- Instructions to follow:
Print the listing below only from the line that has "What happens on" through the line that has "## D33N and Q103W", exactly, and drop any picture.

- Exercise inputs:
---------------

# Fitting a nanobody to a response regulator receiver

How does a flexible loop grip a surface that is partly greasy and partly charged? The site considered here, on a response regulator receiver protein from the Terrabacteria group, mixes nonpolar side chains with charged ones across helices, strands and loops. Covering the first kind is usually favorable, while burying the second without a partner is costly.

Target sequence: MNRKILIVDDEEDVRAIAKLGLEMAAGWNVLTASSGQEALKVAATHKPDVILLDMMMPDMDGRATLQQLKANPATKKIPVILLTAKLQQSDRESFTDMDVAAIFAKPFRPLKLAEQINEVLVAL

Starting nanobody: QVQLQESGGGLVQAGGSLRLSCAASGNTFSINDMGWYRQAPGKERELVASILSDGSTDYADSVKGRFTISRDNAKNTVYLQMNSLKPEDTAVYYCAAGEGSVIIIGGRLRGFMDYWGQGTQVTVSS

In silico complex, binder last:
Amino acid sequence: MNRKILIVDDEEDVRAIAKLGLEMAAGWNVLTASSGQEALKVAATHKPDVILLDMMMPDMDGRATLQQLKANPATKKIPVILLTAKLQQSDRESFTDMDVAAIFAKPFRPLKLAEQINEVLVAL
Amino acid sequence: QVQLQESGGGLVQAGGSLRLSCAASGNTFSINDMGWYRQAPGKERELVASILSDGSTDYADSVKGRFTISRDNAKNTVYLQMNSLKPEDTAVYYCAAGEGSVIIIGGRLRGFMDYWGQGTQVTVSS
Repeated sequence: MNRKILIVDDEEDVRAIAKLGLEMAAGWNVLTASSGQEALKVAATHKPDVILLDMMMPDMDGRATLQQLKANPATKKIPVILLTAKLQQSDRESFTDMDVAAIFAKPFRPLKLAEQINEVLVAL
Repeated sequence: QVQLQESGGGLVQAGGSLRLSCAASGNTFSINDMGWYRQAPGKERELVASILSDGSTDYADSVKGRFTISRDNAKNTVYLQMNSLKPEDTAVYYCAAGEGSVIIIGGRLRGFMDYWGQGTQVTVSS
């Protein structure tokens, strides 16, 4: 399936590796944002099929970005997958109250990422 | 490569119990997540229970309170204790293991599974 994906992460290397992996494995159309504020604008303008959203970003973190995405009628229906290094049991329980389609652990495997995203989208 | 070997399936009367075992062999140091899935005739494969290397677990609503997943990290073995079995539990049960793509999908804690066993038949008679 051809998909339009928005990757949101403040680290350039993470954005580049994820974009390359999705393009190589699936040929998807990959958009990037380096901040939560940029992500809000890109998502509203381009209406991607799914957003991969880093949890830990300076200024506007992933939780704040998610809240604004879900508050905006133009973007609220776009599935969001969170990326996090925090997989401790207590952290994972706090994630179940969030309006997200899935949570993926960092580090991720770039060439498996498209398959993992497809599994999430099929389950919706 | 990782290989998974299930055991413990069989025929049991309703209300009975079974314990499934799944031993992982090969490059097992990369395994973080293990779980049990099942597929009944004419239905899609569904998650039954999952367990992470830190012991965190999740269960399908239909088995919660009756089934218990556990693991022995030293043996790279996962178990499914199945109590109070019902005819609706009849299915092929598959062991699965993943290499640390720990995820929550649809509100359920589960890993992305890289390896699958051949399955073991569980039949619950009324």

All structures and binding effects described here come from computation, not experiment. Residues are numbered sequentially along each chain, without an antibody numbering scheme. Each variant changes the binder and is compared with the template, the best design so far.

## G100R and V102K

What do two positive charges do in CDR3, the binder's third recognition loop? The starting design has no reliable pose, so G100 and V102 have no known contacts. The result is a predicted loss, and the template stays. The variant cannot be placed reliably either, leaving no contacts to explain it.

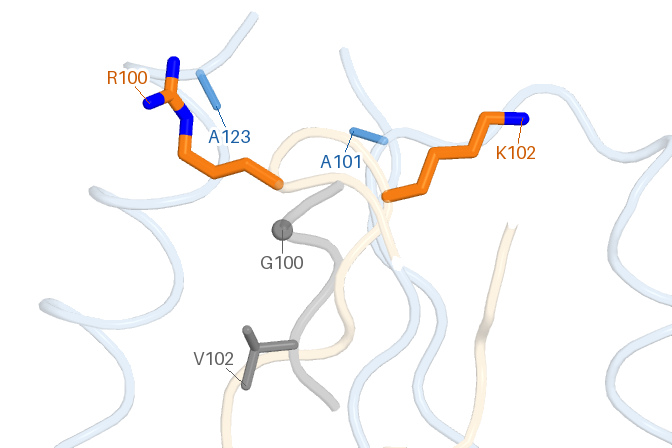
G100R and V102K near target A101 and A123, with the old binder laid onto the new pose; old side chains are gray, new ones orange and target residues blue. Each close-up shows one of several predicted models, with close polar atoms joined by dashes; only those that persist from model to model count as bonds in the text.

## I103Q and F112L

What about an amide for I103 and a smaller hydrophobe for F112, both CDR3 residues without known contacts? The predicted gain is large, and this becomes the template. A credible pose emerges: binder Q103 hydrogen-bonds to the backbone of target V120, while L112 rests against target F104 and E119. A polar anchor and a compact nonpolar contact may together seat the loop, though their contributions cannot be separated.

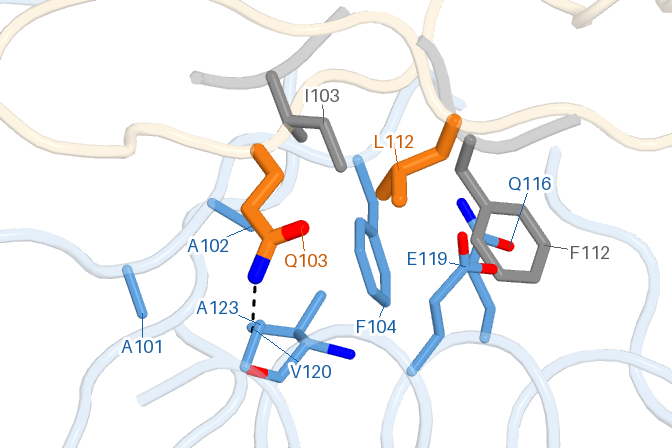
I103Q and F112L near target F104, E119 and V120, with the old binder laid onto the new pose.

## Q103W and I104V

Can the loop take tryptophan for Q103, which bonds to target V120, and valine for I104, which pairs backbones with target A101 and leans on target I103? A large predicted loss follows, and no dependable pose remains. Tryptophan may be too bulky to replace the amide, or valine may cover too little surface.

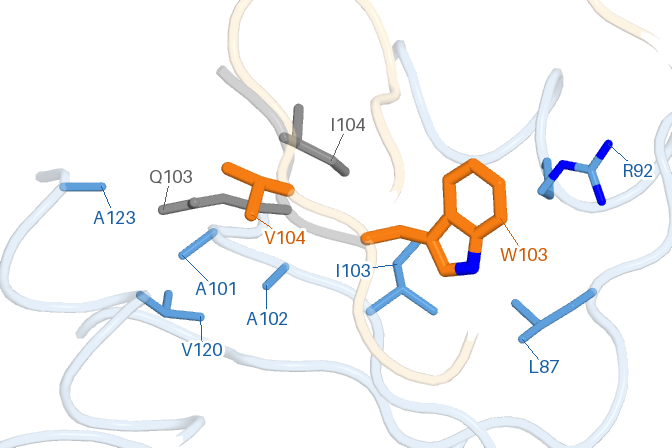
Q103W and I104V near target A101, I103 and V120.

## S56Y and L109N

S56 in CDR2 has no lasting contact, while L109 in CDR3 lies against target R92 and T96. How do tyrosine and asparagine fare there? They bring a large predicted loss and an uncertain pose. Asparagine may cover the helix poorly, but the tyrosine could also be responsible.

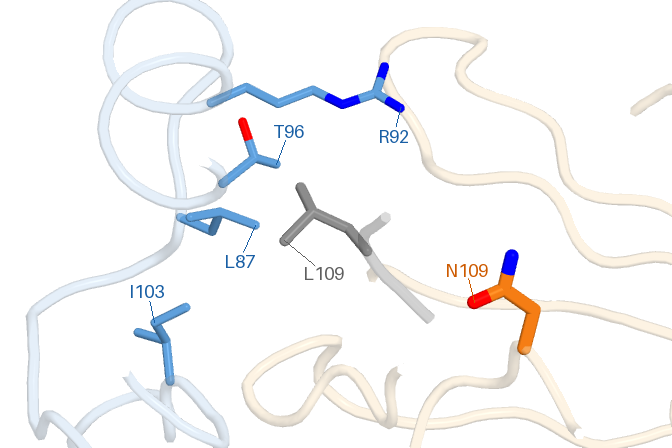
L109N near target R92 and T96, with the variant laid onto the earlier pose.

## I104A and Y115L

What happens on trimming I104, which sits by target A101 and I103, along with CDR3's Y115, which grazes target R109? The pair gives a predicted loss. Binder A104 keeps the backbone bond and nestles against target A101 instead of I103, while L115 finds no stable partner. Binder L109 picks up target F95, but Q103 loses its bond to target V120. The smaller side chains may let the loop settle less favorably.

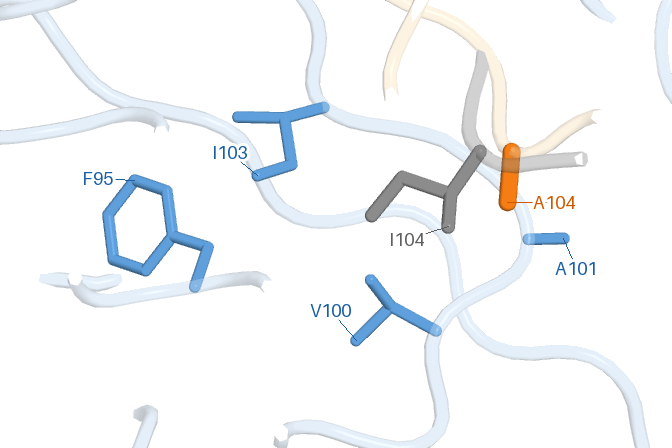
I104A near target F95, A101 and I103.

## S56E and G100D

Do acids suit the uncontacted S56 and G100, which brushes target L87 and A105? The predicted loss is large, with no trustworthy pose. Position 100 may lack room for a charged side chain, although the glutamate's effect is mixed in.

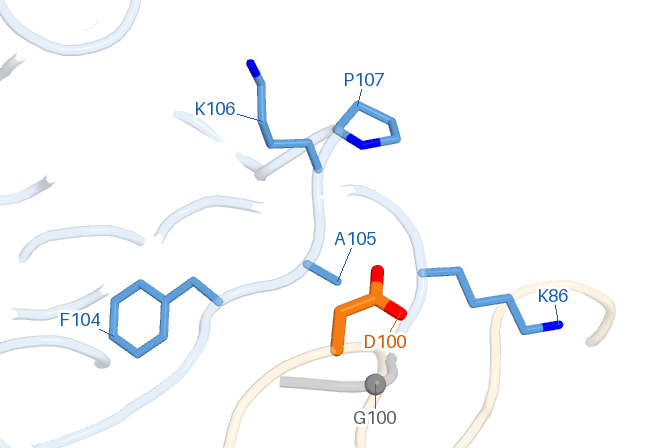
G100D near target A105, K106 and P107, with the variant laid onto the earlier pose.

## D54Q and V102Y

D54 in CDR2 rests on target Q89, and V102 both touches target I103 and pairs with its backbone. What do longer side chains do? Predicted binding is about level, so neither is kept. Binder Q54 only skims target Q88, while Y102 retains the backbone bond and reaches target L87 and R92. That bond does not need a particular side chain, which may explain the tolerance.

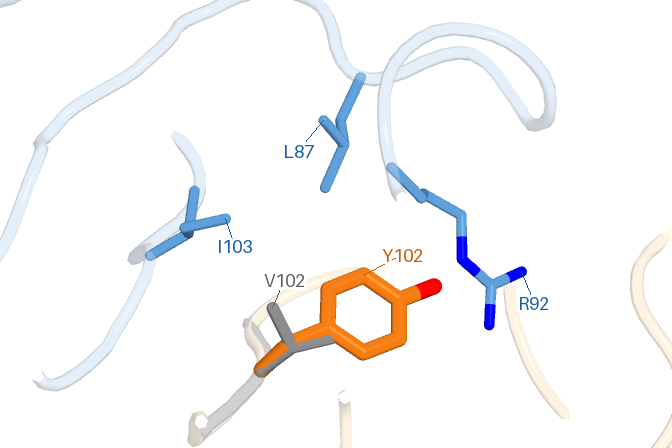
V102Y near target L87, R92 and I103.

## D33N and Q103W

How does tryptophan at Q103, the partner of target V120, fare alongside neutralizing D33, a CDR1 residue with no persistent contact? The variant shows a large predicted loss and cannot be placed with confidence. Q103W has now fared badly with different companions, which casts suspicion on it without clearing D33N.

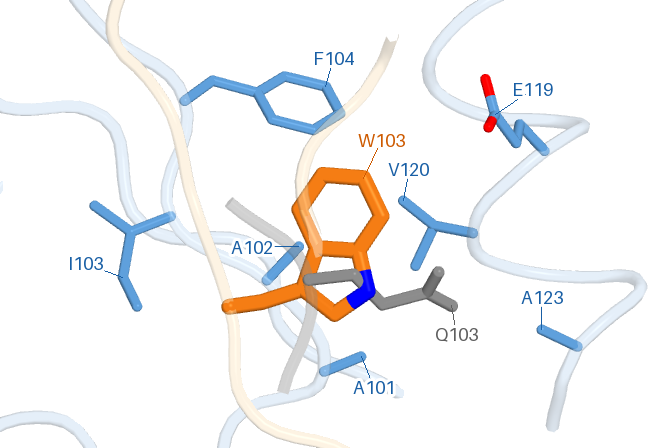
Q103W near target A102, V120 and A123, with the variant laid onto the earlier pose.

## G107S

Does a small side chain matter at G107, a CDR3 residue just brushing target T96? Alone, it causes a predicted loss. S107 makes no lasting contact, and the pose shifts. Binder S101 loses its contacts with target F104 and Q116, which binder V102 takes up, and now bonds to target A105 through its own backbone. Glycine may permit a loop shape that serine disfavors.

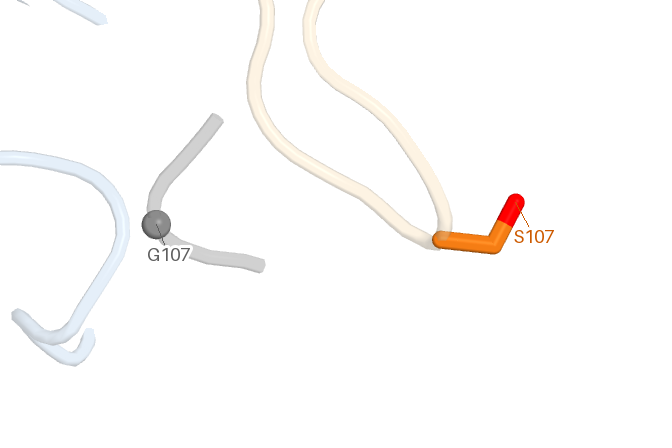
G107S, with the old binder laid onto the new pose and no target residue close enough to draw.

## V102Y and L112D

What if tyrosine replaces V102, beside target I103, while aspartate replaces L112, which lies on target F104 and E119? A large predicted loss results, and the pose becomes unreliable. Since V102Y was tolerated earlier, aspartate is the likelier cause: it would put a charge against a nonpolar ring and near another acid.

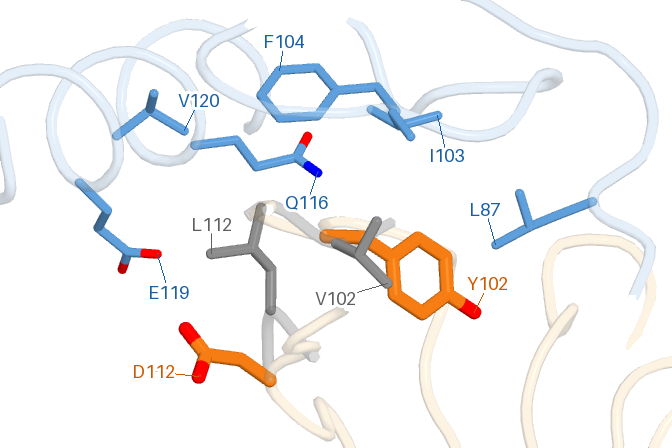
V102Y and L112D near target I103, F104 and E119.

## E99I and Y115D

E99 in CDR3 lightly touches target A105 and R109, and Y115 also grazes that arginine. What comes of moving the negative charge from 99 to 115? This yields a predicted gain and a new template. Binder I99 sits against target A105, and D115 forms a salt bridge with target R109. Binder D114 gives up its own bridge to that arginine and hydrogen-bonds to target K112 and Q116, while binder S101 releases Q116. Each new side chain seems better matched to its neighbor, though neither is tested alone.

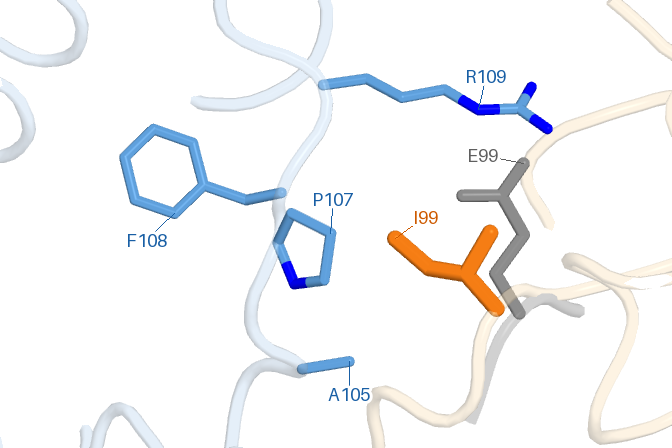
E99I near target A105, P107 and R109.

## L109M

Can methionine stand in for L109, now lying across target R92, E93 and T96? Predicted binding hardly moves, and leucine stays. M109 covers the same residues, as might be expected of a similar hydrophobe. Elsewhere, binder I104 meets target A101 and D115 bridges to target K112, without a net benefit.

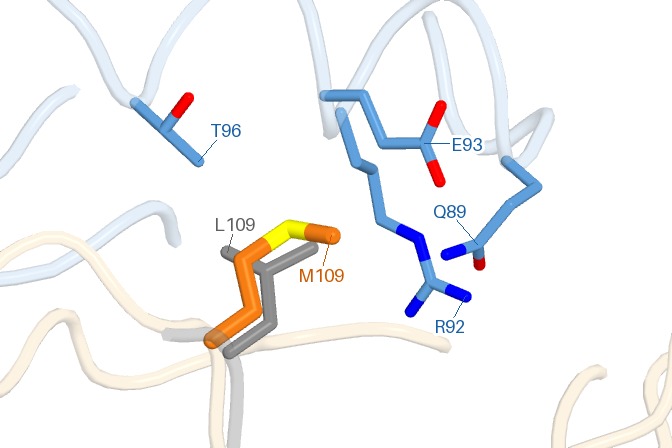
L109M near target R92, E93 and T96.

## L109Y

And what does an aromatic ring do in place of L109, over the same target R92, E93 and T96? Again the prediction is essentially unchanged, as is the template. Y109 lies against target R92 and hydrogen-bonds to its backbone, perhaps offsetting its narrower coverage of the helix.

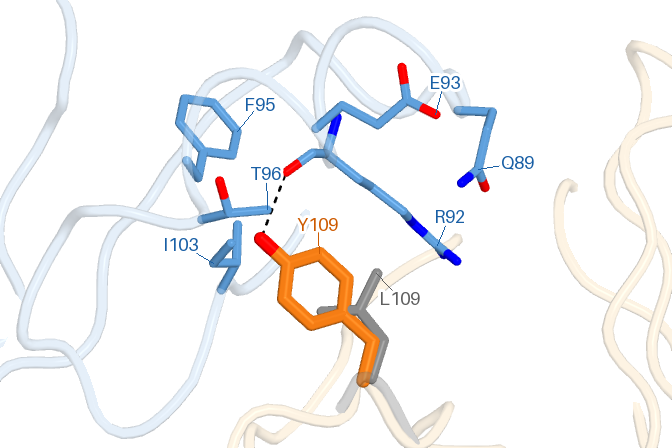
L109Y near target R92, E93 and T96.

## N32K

---------------

- Answer for this exercise:
What happens on trimming I104, which sits by target A101 and I103, along with CDR3's Y115, which grazes target R109? The pair gives a predicted loss. Binder A104 keeps the backbone bond and nestles against target A101 instead of I103, while L115 finds no stable partner. Binder L109 picks up target F95, but Q103 loses its bond to target V120. The smaller side chains may let the loop settle less favorably.

I104A near target F95, A101 and I103.

## S56E and G100D

Do acids suit the uncontacted S56 and G100, which brushes target L87 and A105? The predicted loss is large, with no trustworthy pose. Position 100 may lack room for a charged side chain, although the glutamate's effect is mixed in.

G100D near target A105, K106 and P107, with the variant laid onto the earlier pose.

## D54Q and V102Y

D54 in CDR2 rests on target Q89, and V102 both touches target I103 and pairs with its backbone. What do longer side chains do? Predicted binding is about level, so neither is kept. Binder Q54 only skims target Q88, while Y102 retains the backbone bond and reaches target L87 and R92. That bond does not need a particular side chain, which may explain the tolerance.

V102Y near target L87, R92 and I103.

## D33N and Q103W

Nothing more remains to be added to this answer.